Corriere della Sera, 18 dicembre 2024
Intervista a Claudio Martelli
C laudio Martelli ha pubblicato, per la Nave di Teseo, un libro dal titolo «Il merito, il bisogno e il grande tumulto». La base è l’importante discorso, per molti versi innovativo, che tenne alla conferenza programmatica di Rimini del 1982. Che cosa ha ancora di attuale quel testo?
«Rimane l’idea fondamentale che una posizione democratica, io dico anche socialista, non può non fondarsi su quei due pilastri, due coordinate del pensiero e dell’azione in una società evoluta come è quella che abitiamo. Si fa riferimento alla natura umana: tutti abbiamo bisogni e, più o meno, tutti abbiamo anche dei meriti, delle capacità. Quando io li ho pensati, questi due termini, erano anche ricchi di un contenuto positivo, costruttivo, due idee forza di sviluppo e equità. E, nel tempo, per me anche, due guide, due criteri per giudicare le politiche pubbliche. Hai soddisfatto i bisogni? Hai premiato i meriti?».

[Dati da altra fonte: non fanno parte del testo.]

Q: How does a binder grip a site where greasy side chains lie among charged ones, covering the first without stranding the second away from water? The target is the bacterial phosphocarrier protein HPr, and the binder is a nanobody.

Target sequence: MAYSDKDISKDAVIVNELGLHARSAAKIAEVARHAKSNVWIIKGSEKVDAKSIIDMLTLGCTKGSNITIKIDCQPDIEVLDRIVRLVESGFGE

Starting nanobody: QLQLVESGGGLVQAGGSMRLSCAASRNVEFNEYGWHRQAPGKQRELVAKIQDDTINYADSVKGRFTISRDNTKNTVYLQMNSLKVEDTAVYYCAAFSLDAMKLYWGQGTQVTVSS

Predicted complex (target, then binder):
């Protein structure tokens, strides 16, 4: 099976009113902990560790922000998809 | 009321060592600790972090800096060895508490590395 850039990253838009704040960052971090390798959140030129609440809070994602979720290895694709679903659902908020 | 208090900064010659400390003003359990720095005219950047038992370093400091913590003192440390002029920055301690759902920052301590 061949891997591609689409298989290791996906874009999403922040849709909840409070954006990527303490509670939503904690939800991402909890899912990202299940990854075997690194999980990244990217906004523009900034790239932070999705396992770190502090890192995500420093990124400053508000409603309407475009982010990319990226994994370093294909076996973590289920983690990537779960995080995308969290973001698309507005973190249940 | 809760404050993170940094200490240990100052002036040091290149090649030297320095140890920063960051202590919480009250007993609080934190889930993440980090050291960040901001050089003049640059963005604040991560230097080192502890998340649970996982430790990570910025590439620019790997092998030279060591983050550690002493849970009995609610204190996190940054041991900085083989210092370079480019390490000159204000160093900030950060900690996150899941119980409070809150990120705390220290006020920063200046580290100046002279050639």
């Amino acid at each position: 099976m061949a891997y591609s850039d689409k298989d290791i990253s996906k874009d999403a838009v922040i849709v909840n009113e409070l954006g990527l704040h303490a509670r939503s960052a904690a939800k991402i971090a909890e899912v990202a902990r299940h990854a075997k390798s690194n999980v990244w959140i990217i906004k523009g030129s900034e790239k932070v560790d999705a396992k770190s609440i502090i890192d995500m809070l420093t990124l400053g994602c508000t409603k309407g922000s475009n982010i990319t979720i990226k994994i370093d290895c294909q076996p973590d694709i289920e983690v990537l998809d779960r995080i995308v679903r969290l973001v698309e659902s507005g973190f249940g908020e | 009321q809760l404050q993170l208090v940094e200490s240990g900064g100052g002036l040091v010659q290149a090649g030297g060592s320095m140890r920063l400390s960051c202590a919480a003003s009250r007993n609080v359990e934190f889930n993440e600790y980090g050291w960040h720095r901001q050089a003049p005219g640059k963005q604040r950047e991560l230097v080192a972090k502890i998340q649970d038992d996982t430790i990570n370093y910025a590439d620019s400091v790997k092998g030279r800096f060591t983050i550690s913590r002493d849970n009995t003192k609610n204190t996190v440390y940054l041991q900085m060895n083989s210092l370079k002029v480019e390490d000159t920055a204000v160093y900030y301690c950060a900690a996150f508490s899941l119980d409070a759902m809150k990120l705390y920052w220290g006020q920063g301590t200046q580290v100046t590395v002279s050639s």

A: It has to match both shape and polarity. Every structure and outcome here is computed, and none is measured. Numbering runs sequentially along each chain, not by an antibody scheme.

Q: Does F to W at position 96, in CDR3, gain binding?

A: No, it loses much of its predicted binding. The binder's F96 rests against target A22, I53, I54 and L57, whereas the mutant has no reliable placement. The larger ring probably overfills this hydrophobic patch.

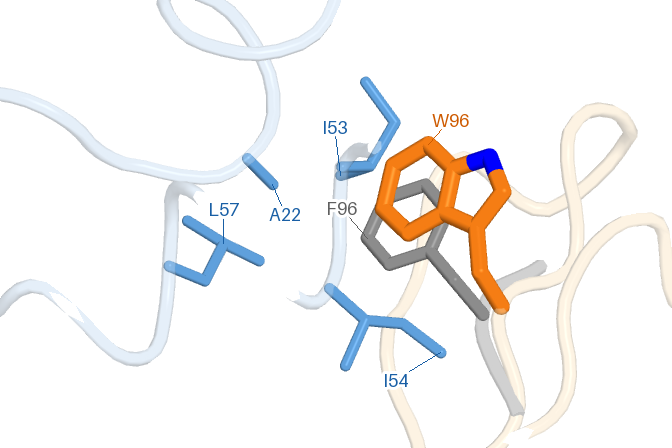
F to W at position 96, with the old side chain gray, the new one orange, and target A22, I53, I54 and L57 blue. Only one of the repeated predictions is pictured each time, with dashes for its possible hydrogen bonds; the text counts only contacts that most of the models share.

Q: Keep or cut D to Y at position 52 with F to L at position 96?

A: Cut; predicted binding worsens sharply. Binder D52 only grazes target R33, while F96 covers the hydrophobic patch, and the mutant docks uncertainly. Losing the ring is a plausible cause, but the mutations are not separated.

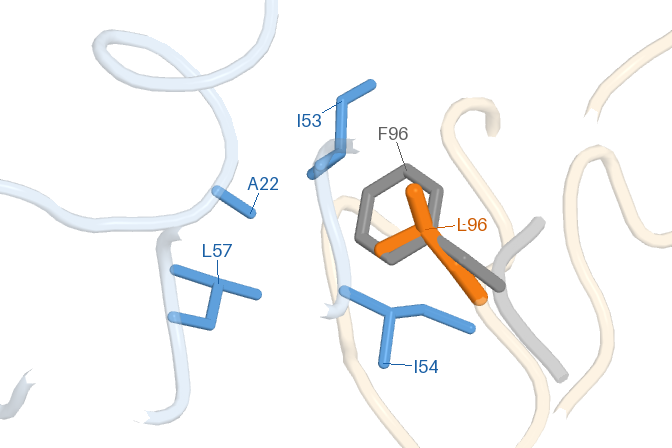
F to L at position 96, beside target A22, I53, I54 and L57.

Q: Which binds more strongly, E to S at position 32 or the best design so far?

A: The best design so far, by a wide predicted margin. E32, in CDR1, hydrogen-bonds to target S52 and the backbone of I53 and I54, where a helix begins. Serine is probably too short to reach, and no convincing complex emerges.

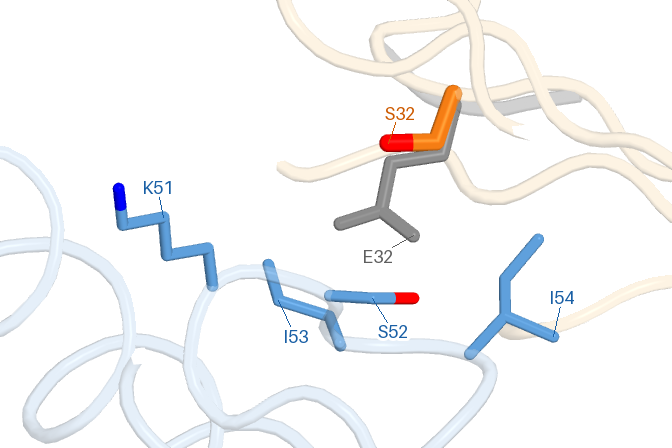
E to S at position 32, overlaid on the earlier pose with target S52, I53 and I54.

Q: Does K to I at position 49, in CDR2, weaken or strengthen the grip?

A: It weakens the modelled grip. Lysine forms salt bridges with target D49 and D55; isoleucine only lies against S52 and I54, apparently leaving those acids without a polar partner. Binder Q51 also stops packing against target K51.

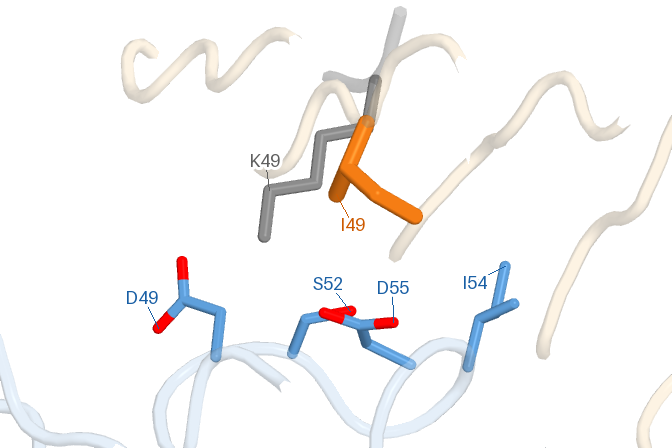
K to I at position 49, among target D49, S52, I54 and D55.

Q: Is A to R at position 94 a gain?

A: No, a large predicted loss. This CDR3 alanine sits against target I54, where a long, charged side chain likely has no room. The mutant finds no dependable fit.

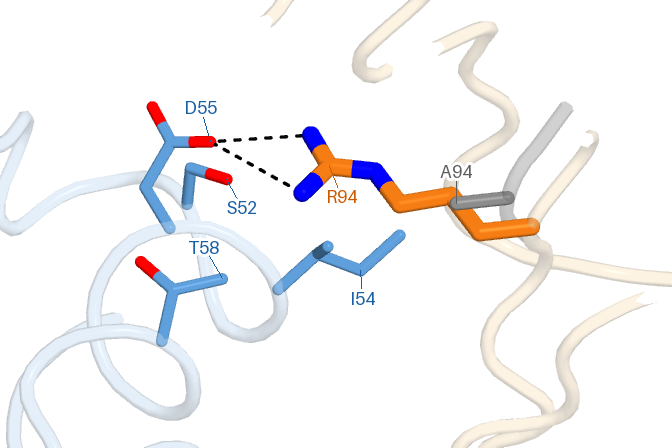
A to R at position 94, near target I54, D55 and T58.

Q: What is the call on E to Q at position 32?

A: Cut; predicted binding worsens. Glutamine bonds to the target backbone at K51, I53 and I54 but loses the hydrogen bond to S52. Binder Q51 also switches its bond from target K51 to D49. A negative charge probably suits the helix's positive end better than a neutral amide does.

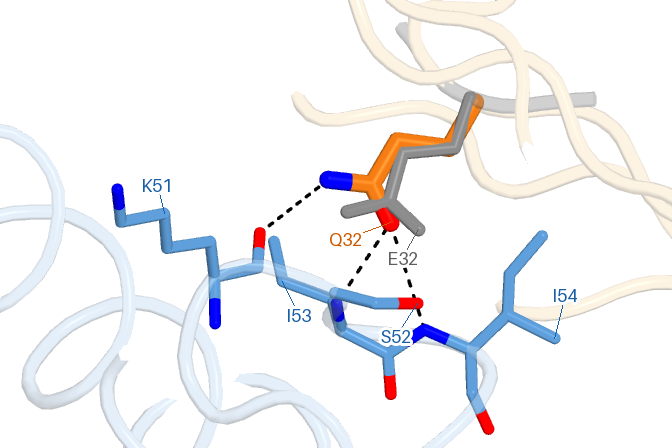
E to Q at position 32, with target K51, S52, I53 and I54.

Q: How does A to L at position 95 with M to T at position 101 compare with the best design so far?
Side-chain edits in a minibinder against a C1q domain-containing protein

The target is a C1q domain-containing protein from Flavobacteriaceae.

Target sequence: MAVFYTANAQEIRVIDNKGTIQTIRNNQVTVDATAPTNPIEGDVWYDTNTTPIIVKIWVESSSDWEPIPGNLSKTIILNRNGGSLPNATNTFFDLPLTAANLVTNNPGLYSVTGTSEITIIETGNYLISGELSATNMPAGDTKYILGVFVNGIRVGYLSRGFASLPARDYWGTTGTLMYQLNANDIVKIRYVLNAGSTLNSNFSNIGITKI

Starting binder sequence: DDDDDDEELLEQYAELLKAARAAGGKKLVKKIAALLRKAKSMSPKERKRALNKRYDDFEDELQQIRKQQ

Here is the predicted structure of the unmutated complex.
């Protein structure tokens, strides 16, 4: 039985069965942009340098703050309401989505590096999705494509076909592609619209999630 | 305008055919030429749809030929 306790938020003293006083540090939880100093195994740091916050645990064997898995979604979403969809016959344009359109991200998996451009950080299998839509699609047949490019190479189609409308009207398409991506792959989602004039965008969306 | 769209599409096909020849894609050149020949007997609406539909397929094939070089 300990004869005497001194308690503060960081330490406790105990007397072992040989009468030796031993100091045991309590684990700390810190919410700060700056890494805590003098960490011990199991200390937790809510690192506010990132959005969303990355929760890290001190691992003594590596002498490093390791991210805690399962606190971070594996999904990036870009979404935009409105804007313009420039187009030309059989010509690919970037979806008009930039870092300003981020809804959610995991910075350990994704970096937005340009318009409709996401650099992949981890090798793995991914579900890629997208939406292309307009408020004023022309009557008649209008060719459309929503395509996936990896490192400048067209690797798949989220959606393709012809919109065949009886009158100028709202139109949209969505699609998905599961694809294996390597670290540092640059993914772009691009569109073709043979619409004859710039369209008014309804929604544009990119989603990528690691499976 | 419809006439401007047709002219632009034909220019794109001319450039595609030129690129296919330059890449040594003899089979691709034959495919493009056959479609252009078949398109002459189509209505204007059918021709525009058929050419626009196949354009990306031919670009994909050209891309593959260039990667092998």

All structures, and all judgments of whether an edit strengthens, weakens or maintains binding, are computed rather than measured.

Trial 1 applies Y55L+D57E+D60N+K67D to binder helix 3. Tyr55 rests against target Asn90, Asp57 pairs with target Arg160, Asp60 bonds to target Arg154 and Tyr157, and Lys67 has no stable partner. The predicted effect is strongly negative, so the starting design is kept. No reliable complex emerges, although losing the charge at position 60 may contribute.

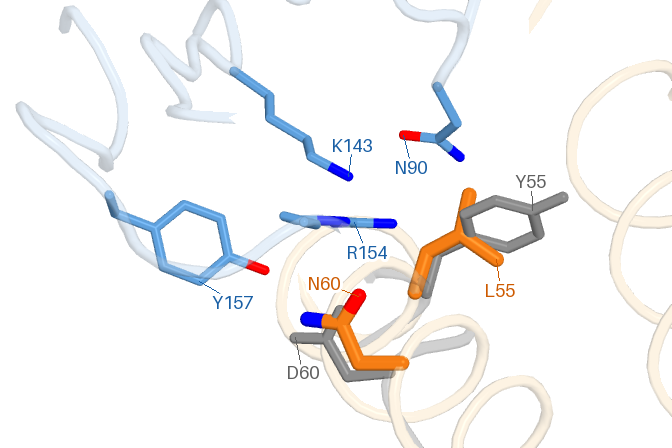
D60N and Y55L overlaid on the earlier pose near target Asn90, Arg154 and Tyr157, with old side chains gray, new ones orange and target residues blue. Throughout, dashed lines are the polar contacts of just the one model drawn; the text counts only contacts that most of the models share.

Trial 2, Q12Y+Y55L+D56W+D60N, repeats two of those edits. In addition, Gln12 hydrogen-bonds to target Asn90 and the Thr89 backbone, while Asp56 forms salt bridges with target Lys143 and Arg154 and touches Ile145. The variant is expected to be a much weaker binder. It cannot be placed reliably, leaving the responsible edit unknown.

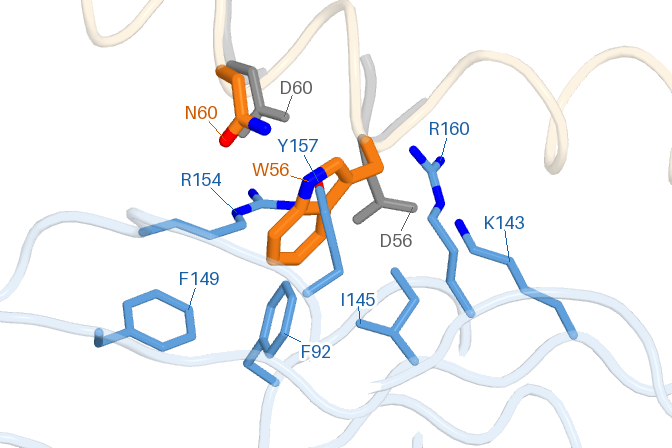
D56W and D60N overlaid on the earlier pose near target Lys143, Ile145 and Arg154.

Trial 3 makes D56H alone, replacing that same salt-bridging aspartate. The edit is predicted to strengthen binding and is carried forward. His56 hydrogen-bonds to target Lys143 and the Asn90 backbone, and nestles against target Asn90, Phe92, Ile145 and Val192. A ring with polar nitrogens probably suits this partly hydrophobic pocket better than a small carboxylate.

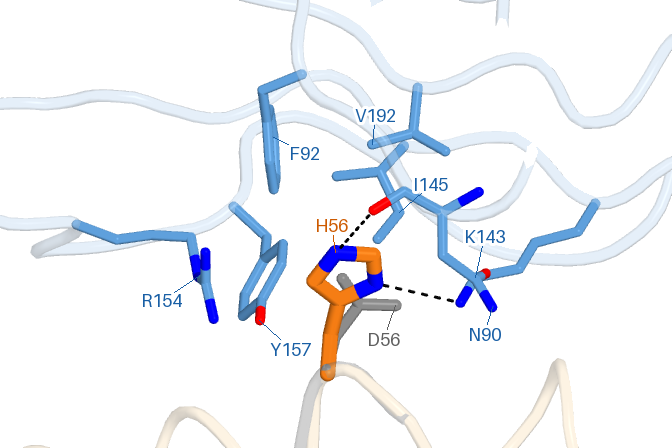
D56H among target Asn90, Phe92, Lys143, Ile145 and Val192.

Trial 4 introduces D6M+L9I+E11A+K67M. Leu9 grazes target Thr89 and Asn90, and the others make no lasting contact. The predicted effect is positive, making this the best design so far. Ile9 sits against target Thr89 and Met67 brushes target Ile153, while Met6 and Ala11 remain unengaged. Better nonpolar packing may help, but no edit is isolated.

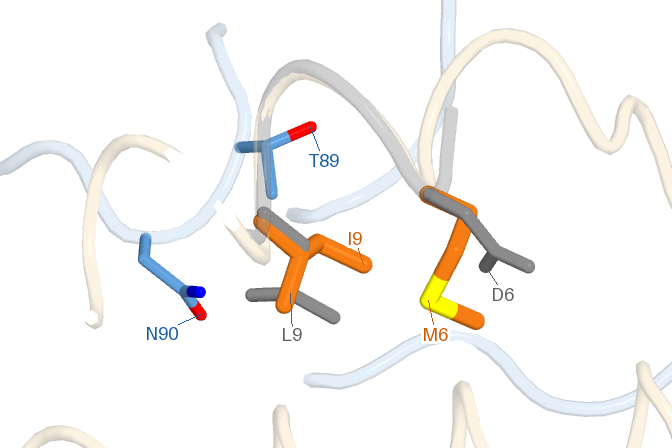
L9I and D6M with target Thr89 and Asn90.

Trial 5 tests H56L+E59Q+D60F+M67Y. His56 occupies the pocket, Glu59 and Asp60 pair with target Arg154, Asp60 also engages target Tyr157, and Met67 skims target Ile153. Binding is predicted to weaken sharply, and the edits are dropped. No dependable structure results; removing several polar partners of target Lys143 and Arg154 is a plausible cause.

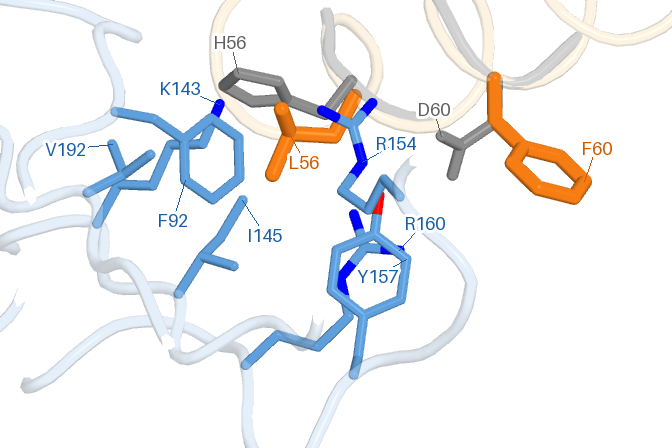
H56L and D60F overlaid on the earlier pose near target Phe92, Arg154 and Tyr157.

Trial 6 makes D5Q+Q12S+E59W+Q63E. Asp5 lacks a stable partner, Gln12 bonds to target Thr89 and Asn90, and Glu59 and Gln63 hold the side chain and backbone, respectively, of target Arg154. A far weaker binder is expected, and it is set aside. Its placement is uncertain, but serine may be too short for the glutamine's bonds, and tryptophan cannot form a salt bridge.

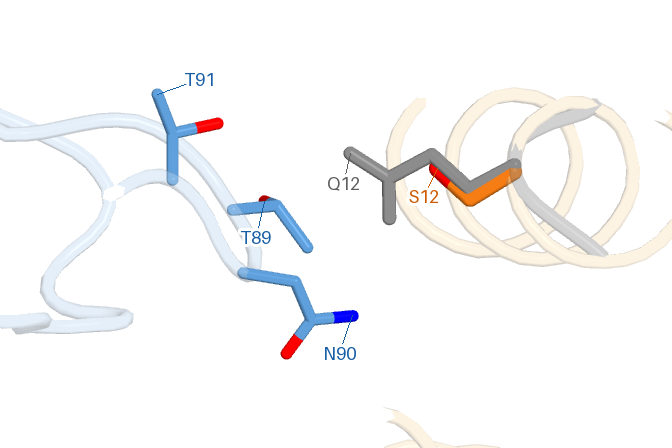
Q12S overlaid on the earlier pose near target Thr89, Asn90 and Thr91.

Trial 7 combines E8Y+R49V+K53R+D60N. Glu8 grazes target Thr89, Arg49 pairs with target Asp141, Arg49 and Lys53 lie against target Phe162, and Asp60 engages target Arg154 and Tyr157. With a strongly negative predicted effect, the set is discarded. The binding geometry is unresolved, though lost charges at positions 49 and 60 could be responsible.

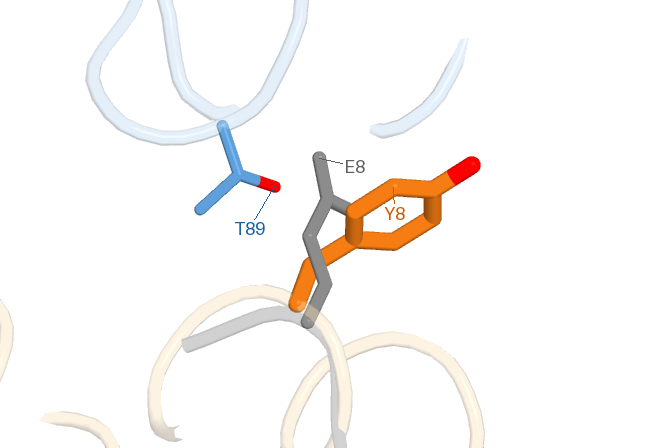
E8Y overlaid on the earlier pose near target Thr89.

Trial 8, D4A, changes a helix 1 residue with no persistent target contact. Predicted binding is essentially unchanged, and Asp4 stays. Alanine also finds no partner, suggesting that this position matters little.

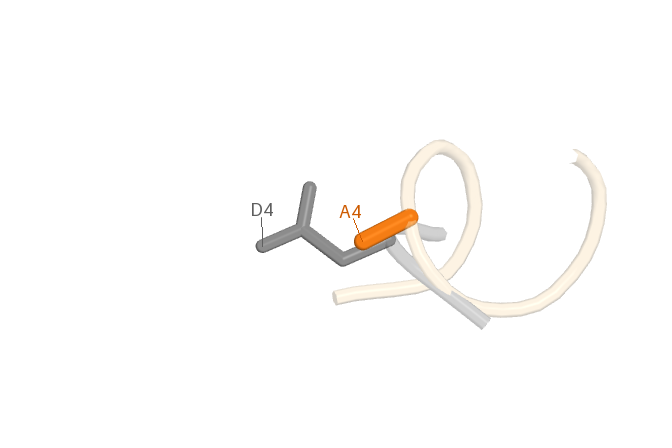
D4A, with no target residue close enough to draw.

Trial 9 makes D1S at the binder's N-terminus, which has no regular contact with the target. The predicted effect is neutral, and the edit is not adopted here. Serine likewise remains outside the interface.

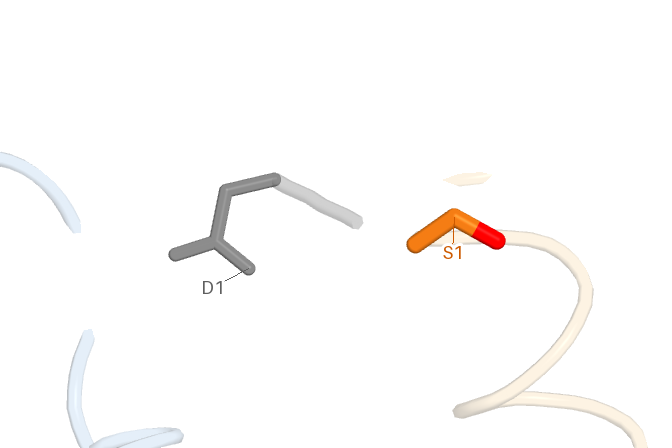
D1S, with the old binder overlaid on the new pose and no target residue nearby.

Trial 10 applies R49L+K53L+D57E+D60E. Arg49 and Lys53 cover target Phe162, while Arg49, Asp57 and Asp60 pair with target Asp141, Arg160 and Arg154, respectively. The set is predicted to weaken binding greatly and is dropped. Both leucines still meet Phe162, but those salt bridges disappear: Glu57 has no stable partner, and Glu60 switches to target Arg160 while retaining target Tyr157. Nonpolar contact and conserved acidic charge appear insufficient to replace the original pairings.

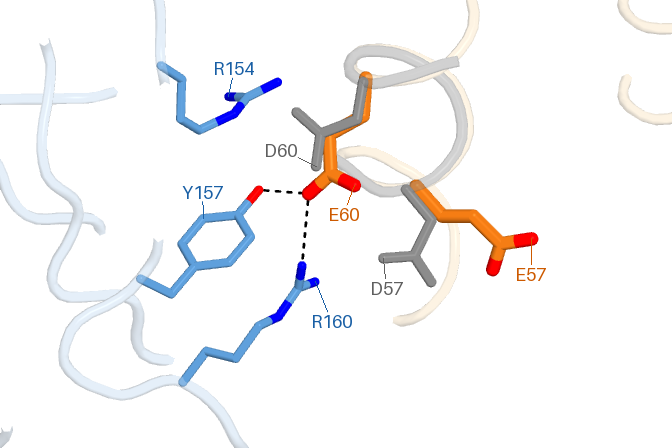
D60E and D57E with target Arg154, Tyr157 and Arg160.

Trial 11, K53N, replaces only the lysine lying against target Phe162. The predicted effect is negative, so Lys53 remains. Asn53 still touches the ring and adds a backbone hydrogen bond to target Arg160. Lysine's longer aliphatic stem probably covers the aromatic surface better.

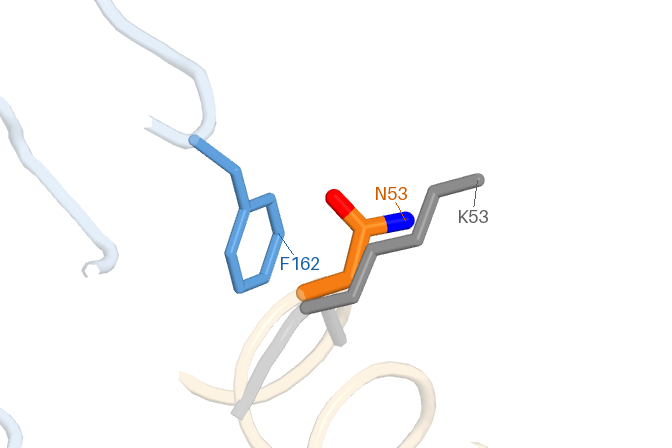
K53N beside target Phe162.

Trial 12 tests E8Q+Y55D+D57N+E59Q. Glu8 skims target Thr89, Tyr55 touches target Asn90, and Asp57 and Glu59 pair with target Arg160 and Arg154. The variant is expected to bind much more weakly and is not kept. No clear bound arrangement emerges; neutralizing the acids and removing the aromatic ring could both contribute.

Fu anche un tentativo di andare oltre le dispute puramente ideologiche...
«Non sopportavo il dibattito ideologico, quello degli ismi, che non finiva mai, mai, mai. Cercavo qualcosa di solido per rigenerare le idee del riformismo e alla fine l’ho trovato nella natura umana. Il bisogno è la cosa che per prima ci identifica: nasciamo dentro la madre, poi quando ne usciamo abbiamo ancora più bisogno di essere allattati e accuditi. Poi i bisogni evolvono, si arricchiscono, mutano. Abbiamo fatto tanta strada ma tornano nuove forme di povertà e di mortificazione del merito».
Partire dal merito e dal bisogno reclamava un’idea di estensione del consenso attorno alla sinistra?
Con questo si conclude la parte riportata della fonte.